> [Problem to work on] Give back an exact copy of the lines below, from the first through the line with "Here is the"; please stop there.

> [The data]
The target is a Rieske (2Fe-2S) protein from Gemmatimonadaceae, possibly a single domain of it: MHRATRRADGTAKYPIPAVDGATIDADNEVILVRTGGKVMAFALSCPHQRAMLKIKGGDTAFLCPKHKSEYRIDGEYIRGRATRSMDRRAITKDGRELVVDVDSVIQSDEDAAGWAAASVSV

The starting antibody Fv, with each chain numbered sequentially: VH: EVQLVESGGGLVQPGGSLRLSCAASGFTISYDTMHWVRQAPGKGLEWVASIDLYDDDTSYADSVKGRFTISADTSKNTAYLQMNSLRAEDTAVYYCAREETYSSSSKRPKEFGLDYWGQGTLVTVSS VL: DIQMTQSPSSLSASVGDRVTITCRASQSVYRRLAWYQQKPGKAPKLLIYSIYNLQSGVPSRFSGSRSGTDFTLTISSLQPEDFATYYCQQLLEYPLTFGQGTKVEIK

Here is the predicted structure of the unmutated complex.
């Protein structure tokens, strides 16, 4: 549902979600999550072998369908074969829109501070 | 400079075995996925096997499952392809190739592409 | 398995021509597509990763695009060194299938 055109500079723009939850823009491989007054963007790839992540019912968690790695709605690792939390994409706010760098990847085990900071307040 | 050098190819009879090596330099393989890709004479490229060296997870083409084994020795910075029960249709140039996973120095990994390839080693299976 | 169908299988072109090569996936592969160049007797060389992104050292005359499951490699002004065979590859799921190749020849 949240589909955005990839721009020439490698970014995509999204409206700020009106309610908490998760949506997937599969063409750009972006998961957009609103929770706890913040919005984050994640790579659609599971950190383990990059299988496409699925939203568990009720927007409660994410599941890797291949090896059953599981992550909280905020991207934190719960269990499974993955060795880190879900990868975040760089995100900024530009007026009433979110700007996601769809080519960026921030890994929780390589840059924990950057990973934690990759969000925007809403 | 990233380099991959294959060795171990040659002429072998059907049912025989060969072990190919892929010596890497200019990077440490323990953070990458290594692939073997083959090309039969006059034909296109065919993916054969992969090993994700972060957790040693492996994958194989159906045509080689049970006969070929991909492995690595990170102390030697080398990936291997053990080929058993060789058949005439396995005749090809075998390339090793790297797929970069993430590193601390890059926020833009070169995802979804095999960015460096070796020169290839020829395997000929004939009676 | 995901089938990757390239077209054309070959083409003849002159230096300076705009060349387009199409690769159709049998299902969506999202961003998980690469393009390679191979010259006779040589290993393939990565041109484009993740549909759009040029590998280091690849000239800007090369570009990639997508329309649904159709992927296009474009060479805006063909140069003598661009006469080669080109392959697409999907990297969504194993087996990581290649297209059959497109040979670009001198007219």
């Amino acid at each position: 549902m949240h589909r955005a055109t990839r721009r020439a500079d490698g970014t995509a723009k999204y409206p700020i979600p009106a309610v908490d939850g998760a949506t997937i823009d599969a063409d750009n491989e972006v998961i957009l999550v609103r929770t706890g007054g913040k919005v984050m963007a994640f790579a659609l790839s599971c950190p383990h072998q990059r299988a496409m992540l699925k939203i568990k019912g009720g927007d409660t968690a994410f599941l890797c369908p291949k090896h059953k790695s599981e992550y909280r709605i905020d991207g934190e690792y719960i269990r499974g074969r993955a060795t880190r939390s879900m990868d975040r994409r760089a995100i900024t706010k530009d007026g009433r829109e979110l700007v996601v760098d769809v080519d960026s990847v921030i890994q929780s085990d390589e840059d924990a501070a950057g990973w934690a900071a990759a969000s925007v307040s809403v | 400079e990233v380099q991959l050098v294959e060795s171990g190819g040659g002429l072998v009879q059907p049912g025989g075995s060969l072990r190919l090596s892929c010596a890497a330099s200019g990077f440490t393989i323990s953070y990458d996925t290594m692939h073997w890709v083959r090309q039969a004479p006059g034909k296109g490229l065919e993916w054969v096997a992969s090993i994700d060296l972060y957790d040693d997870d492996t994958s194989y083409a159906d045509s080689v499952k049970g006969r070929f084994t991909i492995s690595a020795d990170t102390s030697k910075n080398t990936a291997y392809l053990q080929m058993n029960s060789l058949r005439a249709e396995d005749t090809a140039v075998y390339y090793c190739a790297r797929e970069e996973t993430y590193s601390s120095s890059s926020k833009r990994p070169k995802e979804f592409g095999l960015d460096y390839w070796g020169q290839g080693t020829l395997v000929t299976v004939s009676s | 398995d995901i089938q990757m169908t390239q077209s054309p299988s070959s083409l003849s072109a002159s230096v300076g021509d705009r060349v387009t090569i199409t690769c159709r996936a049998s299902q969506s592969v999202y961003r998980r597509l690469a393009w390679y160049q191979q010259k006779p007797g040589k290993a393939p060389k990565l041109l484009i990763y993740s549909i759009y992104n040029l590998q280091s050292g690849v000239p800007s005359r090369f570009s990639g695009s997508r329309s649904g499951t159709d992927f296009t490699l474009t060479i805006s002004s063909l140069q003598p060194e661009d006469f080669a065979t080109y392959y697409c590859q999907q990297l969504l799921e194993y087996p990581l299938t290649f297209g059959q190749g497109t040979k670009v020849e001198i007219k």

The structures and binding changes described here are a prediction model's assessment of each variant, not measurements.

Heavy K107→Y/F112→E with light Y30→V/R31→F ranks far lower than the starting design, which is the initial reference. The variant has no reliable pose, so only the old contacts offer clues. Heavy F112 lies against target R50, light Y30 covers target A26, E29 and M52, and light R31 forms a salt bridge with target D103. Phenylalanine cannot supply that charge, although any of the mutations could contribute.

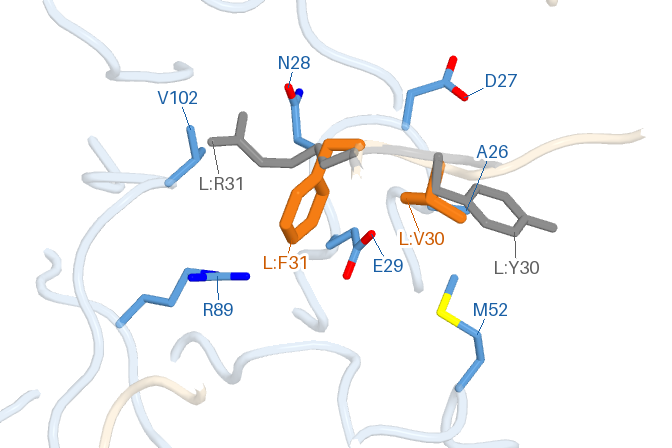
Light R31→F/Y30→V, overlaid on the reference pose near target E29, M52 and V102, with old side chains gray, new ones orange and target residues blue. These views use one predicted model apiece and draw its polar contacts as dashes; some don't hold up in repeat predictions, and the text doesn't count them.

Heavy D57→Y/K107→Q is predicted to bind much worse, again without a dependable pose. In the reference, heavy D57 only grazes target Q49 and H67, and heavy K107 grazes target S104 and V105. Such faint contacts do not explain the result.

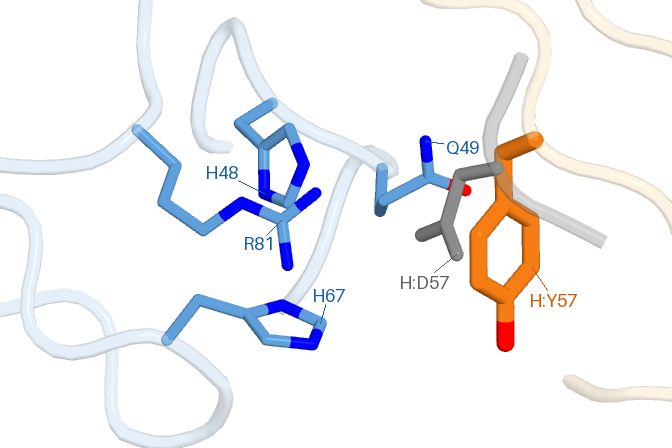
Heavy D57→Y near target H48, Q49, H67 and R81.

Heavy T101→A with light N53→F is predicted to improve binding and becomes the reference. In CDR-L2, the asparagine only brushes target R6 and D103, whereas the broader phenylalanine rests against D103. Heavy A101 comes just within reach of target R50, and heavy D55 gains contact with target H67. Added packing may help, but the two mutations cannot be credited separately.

> [Exercise response]
The target is a Rieske (2Fe-2S) protein from Gemmatimonadaceae, possibly a single domain of it: MHRATRRADGTAKYPIPAVDGATIDADNEVILVRTGGKVMAFALSCPHQRAMLKIKGGDTAFLCPKHKSEYRIDGEYIRGRATRSMDRRAITKDGRELVVDVDSVIQSDEDAAGWAAASVSV

The starting antibody Fv, with each chain numbered sequentially: VH: EVQLVESGGGLVQPGGSLRLSCAASGFTISYDTMHWVRQAPGKGLEWVASIDLYDDDTSYADSVKGRFTISADTSKNTAYLQMNSLRAEDTAVYYCAREETYSSSSKRPKEFGLDYWGQGTLVTVSS VL: DIQMTQSPSSLSASVGDRVTITCRASQSVYRRLAWYQQKPGKAPKLLIYSIYNLQSGVPSRFSGSRSGTDFTLTISSLQPEDFATYYCQQLLEYPLTFGQGTKVEIK

Here is the predicted structure of the unmutated complex.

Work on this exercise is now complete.